Aim of the exercise — Every entry, start to finish, should be printed verbatim without pictures.

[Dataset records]
━━━

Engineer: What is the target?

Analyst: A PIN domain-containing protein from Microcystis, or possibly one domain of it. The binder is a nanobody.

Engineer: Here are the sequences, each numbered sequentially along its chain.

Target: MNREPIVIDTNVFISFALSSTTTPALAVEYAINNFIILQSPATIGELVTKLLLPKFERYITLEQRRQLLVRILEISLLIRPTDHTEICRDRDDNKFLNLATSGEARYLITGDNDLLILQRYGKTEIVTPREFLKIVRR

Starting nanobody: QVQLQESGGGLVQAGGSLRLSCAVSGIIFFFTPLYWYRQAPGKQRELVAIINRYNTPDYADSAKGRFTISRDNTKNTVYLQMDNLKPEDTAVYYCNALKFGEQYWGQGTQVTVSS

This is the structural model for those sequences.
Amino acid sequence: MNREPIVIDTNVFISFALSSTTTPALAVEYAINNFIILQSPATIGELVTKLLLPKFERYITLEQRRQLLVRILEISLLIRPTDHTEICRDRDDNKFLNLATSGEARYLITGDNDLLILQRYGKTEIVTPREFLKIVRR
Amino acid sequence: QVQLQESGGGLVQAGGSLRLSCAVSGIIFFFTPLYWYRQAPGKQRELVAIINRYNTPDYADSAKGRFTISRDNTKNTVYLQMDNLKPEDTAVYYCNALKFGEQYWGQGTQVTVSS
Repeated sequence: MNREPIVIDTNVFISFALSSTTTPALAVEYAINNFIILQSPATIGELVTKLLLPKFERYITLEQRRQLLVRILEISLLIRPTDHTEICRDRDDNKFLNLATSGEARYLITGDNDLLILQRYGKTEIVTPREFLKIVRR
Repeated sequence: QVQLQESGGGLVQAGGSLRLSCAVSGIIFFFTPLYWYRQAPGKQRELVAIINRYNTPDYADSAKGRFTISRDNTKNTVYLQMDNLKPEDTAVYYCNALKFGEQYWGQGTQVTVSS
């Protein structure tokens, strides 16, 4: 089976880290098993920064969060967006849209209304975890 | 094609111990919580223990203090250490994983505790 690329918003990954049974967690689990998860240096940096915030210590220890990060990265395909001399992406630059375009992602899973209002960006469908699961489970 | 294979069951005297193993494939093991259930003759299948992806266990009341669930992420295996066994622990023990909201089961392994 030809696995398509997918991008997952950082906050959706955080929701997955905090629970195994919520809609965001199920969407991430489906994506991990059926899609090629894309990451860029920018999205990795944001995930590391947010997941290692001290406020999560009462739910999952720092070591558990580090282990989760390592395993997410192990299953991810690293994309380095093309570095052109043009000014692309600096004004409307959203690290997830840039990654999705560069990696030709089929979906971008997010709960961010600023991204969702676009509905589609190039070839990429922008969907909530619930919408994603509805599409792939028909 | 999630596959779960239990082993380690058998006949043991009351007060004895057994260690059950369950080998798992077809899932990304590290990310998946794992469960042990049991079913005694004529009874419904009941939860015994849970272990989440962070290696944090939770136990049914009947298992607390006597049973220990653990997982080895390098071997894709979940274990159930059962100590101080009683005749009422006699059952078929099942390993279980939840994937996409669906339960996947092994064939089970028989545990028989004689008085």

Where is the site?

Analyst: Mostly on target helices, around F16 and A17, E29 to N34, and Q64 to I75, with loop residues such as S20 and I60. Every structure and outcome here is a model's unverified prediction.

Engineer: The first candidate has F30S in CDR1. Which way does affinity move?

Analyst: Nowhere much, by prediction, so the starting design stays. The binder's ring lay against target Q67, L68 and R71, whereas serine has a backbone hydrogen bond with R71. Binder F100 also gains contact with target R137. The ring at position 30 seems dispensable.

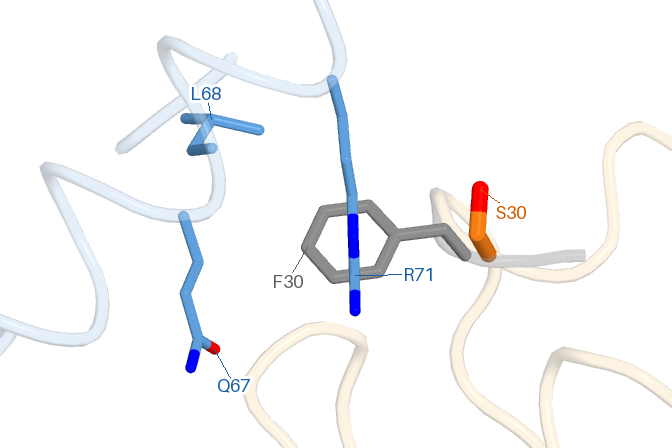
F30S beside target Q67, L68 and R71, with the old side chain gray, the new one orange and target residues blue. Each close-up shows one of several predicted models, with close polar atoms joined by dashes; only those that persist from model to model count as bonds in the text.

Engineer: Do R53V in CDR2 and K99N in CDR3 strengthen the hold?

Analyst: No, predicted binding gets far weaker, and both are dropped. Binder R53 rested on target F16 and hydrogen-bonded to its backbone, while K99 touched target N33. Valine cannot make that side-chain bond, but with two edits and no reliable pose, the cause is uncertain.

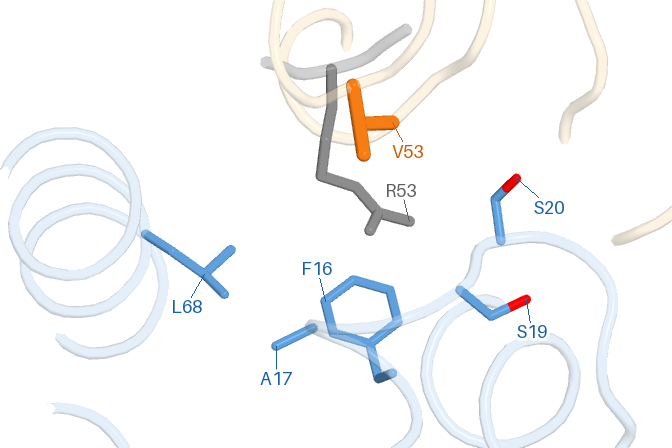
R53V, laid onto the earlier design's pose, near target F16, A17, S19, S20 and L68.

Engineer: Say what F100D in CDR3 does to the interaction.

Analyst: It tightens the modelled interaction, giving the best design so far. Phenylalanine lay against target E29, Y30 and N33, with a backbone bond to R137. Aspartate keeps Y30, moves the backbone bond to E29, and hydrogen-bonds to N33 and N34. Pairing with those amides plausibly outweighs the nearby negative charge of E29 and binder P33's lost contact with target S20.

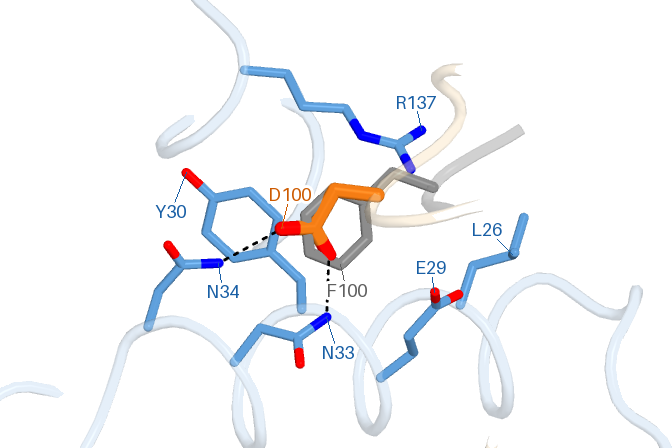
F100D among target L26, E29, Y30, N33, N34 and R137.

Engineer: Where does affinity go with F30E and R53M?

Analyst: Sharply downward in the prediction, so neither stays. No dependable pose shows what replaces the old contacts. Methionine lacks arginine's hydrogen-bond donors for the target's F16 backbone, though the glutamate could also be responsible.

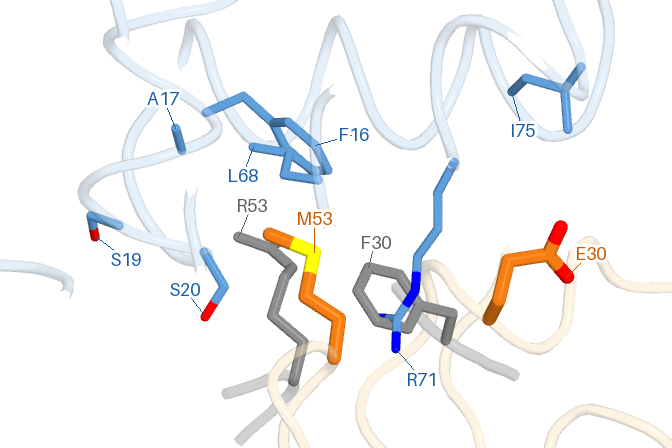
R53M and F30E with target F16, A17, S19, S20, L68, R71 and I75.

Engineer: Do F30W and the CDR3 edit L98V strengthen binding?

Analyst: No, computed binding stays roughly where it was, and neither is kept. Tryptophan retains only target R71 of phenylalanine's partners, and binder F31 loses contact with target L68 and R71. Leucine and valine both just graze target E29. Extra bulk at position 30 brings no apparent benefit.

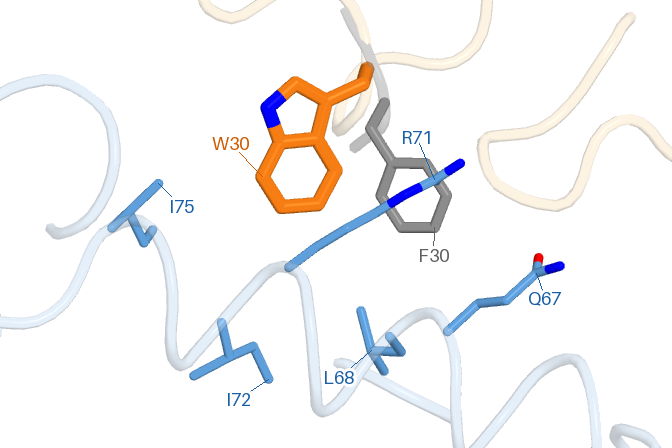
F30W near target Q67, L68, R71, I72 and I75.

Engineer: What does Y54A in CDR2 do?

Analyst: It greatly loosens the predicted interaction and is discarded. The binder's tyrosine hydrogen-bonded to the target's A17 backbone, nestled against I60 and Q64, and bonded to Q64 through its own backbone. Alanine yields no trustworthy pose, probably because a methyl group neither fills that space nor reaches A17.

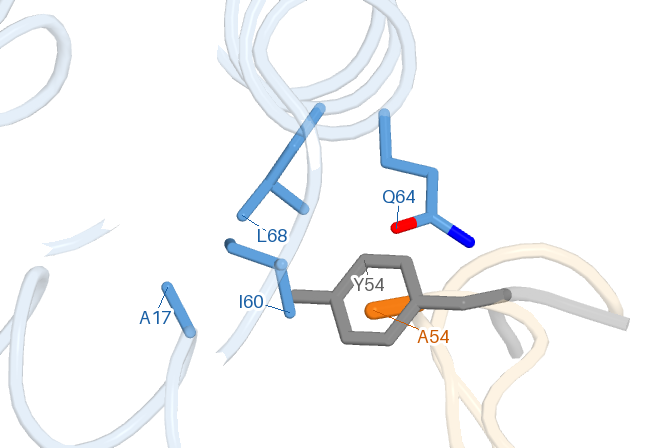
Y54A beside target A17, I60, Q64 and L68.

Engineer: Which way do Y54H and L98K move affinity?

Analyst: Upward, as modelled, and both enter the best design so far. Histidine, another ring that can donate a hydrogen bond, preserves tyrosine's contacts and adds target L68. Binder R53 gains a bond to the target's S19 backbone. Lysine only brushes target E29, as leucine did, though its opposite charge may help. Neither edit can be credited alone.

━━━

Answer space —
Engineer: What is the target?

Analyst: A PIN domain-containing protein from Microcystis, or possibly one domain of it. The binder is a nanobody.

Engineer: Here are the sequences, each numbered sequentially along its chain.

Target: MNREPIVIDTNVFISFALSSTTTPALAVEYAINNFIILQSPATIGELVTKLLLPKFERYITLEQRRQLLVRILEISLLIRPTDHTEICRDRDDNKFLNLATSGEARYLITGDNDLLILQRYGKTEIVTPREFLKIVRR

Starting nanobody: QVQLQESGGGLVQAGGSLRLSCAVSGIIFFFTPLYWYRQAPGKQRELVAIINRYNTPDYADSAKGRFTISRDNTKNTVYLQMDNLKPEDTAVYYCNALKFGEQYWGQGTQVTVSS

This is the structural model for those sequences.
Amino acid sequence: MNREPIVIDTNVFISFALSSTTTPALAVEYAINNFIILQSPATIGELVTKLLLPKFERYITLEQRRQLLVRILEISLLIRPTDHTEICRDRDDNKFLNLATSGEARYLITGDNDLLILQRYGKTEIVTPREFLKIVRR
Amino acid sequence: QVQLQESGGGLVQAGGSLRLSCAVSGIIFFFTPLYWYRQAPGKQRELVAIINRYNTPDYADSAKGRFTISRDNTKNTVYLQMDNLKPEDTAVYYCNALKFGEQYWGQGTQVTVSS
Repeated sequence: MNREPIVIDTNVFISFALSSTTTPALAVEYAINNFIILQSPATIGELVTKLLLPKFERYITLEQRRQLLVRILEISLLIRPTDHTEICRDRDDNKFLNLATSGEARYLITGDNDLLILQRYGKTEIVTPREFLKIVRR
Repeated sequence: QVQLQESGGGLVQAGGSLRLSCAVSGIIFFFTPLYWYRQAPGKQRELVAIINRYNTPDYADSAKGRFTISRDNTKNTVYLQMDNLKPEDTAVYYCNALKFGEQYWGQGTQVTVSS
């Protein structure tokens, strides 16, 4: 089976880290098993920064969060967006849209209304975890 | 094609111990919580223990203090250490994983505790 690329918003990954049974967690689990998860240096940096915030210590220890990060990265395909001399992406630059375009992602899973209002960006469908699961489970 | 294979069951005297193993494939093991259930003759299948992806266990009341669930992420295996066994622990023990909201089961392994 030809696995398509997918991008997952950082906050959706955080929701997955905090629970195994919520809609965001199920969407991430489906994506991990059926899609090629894309990451860029920018999205990795944001995930590391947010997941290692001290406020999560009462739910999952720092070591558990580090282990989760390592395993997410192990299953991810690293994309380095093309570095052109043009000014692309600096004004409307959203690290997830840039990654999705560069990696030709089929979906971008997010709960961010600023991204969702676009509905589609190039070839990429922008969907909530619930919408994603509805599409792939028909 | 999630596959779960239990082993380690058998006949043991009351007060004895057994260690059950369950080998798992077809899932990304590290990310998946794992469960042990049991079913005694004529009874419904009941939860015994849970272990989440962070290696944090939770136990049914009947298992607390006597049973220990653990997982080895390098071997894709979940274990159930059962100590101080009683005749009422006699059952078929099942390993279980939840994937996409669906339960996947092994064939089970028989545990028989004689008085």

Where is the site?

Analyst: Mostly on target helices, around F16 and A17, E29 to N34, and Q64 to I75, with loop residues such as S20 and I60. Every structure and outcome here is a model's unverified prediction.

Engineer: The first candidate has F30S in CDR1. Which way does affinity move?

Analyst: Nowhere much, by prediction, so the starting design stays. The binder's ring lay against target Q67, L68 and R71, whereas serine has a backbone hydrogen bond with R71. Binder F100 also gains contact with target R137. The ring at position 30 seems dispensable.

F30S beside target Q67, L68 and R71, with the old side chain gray, the new one orange and target residues blue. Each close-up shows one of several predicted models, with close polar atoms joined by dashes; only those that persist from model to model count as bonds in the text.

Engineer: Do R53V in CDR2 and K99N in CDR3 strengthen the hold?

Analyst: No, predicted binding gets far weaker, and both are dropped. Binder R53 rested on target F16 and hydrogen-bonded to its backbone, while K99 touched target N33. Valine cannot make that side-chain bond, but with two edits and no reliable pose, the cause is uncertain.

R53V, laid onto the earlier design's pose, near target F16, A17, S19, S20 and L68.

Engineer: Say what F100D in CDR3 does to the interaction.

Analyst: It tightens the modelled interaction, giving the best design so far. Phenylalanine lay against target E29, Y30 and N33, with a backbone bond to R137. Aspartate keeps Y30, moves the backbone bond to E29, and hydrogen-bonds to N33 and N34. Pairing with those amides plausibly outweighs the nearby negative charge of E29 and binder P33's lost contact with target S20.

F100D among target L26, E29, Y30, N33, N34 and R137.

Engineer: Where does affinity go with F30E and R53M?

Analyst: Sharply downward in the prediction, so neither stays. No dependable pose shows what replaces the old contacts. Methionine lacks arginine's hydrogen-bond donors for the target's F16 backbone, though the glutamate could also be responsible.

R53M and F30E with target F16, A17, S19, S20, L68, R71 and I75.

Engineer: Do F30W and the CDR3 edit L98V strengthen binding?

Analyst: No, computed binding stays roughly where it was, and neither is kept. Tryptophan retains only target R71 of phenylalanine's partners, and binder F31 loses contact with target L68 and R71. Leucine and valine both just graze target E29. Extra bulk at position 30 brings no apparent benefit.

F30W near target Q67, L68, R71, I72 and I75.

Engineer: What does Y54A in CDR2 do?

Analyst: It greatly loosens the predicted interaction and is discarded. The binder's tyrosine hydrogen-bonded to the target's A17 backbone, nestled against I60 and Q64, and bonded to Q64 through its own backbone. Alanine yields no trustworthy pose, probably because a methyl group neither fills that space nor reaches A17.

Y54A beside target A17, I60, Q64 and L68.

Engineer: Which way do Y54H and L98K move affinity?

Analyst: Upward, as modelled, and both enter the best design so far. Histidine, another ring that can donate a hydrogen bond, preserves tyrosine's contacts and adds target L68. Binder R53 gains a bond to the target's S19 backbone. Lysine only brushes target E29, as leucine did, though its opposite charge may help. Neither edit can be credited alone.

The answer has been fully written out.